WhingeyMinge · 19/03/2015 14:03

He hadn't even met her yet when she had her kid taken off her, there was no question of his parenting ability, that's why social services are considering placing them with us.

OP posts:
AliceMcGee · 19/03/2015 14:22

poor OP!!
These allegations against her partner are dreadful!
It is a ridiculous extrapolation to go from kissing a baby awake, to being a deadbeat dad, condoning his children being abused and part of the reason that his former partner had her child taken into care.
It make me quite sad to be a woman and a mother when I see vulturous harpies circling round trying to find a different angle to get the knife in.

WhingeyMinge · 19/03/2015 14:59

Thanks Alice, he's not a bad dad at all, no one on here knows the full story, all I wanted was some advice about him waking the baby.
No one knows the struggle he's been through to see his children or how hard it's been, no one else sees him crying himself to sleep at night and kissing pictures of them because he misses them so much. And he deserves to be in hell? Harsh, really harsh

OP posts:
Nicola19 · 19/03/2015 15:22

Like I say to my sometimes noisy friends round at ours, 'You wake the baby, you take the baby!'

Hissy · 19/03/2015 16:53

He HELPS with the nappies... seriously? would you listen to yourself?

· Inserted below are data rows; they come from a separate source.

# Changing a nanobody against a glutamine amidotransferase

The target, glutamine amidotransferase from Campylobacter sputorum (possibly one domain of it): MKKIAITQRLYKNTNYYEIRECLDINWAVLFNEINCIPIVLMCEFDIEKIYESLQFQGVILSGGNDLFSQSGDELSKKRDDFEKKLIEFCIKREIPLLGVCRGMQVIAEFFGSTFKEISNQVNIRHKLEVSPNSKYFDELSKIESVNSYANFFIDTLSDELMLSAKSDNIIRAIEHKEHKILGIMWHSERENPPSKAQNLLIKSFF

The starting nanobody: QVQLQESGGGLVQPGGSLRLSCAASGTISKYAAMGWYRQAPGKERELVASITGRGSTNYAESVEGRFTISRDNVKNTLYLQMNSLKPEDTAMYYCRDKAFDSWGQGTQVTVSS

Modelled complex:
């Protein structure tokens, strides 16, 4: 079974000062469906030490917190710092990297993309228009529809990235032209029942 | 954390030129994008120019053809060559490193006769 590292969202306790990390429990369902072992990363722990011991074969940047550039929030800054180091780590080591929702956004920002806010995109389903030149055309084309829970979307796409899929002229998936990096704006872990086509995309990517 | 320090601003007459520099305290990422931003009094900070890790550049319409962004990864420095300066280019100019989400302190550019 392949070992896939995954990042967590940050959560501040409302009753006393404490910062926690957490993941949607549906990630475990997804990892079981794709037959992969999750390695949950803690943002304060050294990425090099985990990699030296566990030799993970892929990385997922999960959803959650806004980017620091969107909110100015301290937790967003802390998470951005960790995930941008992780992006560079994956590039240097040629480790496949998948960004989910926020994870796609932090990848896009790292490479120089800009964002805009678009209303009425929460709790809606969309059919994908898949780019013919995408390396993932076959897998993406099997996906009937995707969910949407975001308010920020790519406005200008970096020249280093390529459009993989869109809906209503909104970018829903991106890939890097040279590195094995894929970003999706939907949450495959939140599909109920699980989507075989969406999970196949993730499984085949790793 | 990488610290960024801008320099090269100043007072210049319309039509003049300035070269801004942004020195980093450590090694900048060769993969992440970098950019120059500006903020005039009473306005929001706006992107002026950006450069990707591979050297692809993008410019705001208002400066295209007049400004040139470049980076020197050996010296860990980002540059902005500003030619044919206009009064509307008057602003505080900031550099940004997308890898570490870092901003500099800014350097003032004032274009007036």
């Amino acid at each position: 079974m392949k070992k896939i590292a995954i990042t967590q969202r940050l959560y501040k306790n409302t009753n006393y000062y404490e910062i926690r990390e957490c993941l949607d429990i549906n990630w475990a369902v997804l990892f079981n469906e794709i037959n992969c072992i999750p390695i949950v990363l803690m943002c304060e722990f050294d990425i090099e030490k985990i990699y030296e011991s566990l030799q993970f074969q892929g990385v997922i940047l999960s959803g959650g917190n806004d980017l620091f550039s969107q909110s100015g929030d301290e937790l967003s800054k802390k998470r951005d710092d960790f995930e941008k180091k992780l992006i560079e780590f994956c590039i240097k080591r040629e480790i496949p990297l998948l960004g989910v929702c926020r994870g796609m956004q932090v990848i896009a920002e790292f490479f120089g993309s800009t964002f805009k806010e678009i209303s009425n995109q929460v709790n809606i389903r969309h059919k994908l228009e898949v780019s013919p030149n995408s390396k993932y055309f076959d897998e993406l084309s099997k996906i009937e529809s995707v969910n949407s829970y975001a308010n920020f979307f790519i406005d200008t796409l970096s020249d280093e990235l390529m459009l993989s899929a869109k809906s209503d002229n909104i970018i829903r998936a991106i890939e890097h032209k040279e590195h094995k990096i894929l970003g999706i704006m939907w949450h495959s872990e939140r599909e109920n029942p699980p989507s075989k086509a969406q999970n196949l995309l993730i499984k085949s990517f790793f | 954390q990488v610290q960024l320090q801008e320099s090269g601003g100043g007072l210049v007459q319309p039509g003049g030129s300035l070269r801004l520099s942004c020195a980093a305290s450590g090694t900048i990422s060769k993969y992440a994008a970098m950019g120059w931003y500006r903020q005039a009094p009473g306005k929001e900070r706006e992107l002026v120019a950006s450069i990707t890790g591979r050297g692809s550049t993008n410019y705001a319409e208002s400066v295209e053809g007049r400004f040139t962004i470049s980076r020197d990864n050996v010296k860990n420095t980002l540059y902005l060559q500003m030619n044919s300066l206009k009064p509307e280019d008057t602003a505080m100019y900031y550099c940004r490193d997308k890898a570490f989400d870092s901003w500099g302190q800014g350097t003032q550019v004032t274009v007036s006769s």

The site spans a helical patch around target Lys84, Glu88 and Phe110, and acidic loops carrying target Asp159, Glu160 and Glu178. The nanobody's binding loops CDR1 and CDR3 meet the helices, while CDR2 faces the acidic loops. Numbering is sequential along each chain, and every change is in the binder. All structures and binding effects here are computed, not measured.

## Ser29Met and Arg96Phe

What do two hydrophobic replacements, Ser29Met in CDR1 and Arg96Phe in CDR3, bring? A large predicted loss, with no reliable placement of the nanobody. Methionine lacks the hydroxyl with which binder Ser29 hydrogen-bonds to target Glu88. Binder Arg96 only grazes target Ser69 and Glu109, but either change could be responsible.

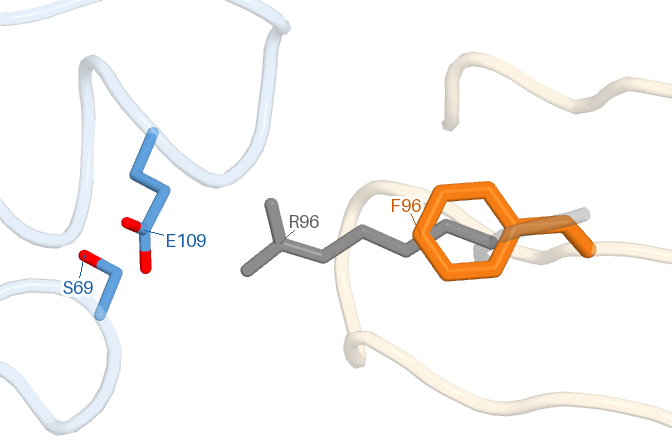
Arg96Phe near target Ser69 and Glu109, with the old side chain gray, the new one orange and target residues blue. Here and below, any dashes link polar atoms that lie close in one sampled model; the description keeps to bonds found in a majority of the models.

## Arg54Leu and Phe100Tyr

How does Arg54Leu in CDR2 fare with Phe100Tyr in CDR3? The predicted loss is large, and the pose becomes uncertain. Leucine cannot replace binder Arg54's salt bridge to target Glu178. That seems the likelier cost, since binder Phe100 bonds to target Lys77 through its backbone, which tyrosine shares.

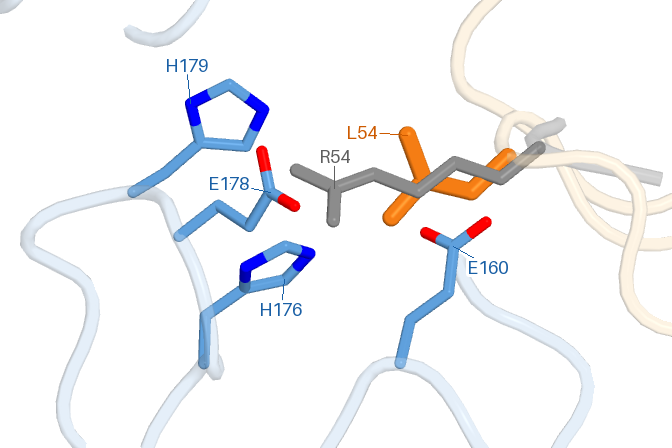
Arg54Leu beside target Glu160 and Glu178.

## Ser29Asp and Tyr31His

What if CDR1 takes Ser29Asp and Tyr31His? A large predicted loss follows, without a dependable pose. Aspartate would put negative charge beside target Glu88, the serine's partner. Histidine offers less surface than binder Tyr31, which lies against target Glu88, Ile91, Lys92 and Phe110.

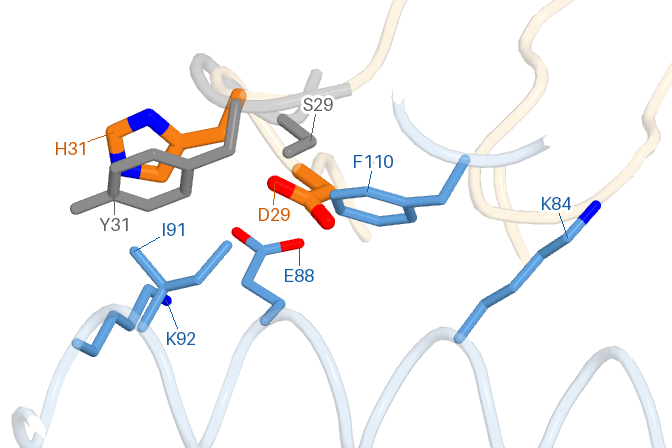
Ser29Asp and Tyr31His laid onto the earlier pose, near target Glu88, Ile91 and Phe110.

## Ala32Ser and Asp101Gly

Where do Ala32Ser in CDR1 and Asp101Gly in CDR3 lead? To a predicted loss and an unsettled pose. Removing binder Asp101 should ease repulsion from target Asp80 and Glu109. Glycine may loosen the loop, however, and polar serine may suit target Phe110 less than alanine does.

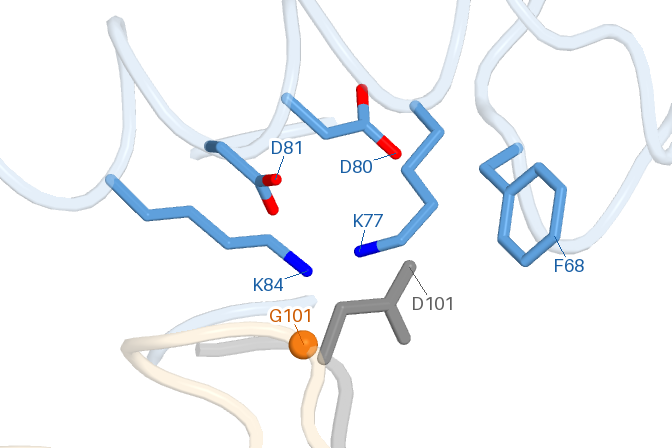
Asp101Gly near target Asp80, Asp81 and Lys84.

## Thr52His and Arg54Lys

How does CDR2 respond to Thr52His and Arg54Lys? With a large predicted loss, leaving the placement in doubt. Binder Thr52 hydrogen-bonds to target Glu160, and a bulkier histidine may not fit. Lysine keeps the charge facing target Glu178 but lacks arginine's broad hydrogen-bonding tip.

He doesn't HELP with the nappies, he CHANGES HIS CHILD'S NAPPY.

He left his children with an abusive woman. a woman he couldn't stand to be with, and who was unhealthy to be around. Rather than save the children from being brought up like that, and be condemned to repeating HER mannerisms, he took the easy way out and left them with her.

Sorry, but he has NOT demonstrated being good at ANYTHING other than procreating. He's not a good man, not a good husband or father.

You don't walk out on your kids. Not when the other parent is abusive. Never. No excuse.

and 50/50 parenting is a cop out too. If a child is raised with an abuser, they will be abused indirectly and then directly. No Fail. Ever.

He is WAKING a baby ON PURPOSE because of his own selfishness.

the kissing pictures of them? Hmm he cries himself to sleep?... I'm surprised he can sleep at all tbh. Sounds more like guilt than missing them. THAT would actually redeem him somewhat...

His Ex had lost her kids before he met her and he carried on and had kids with her anyway... again ALL ABOUT HIM

He doesn't care about the child's welfare any more than he cared about his older children's well being. he certainly has NO respect for you, and you enable this crap.

I know that is harsh, I'm sorry. I really am, but I am looking at this from the children's perspective, something that no other person in this awful situation appears interested in.

This man is not a good one, he is SO bloody awful it's not true and you are allowing him to be so.

Cop yourself on love, his needs over-ride everyone elses, even a sleeping infant. The longer that this goes on, your baby will grow up knowing that their needs don't matter, you don't matter and only this 'man' matters.

Icimoi · 19/03/2015 17:13

The fact that OP's husband left his ex because she was abusive does not mean he knew that she would abuse the children. There are plenty of people who will abuse their spouse but will treat their children perfectly normally.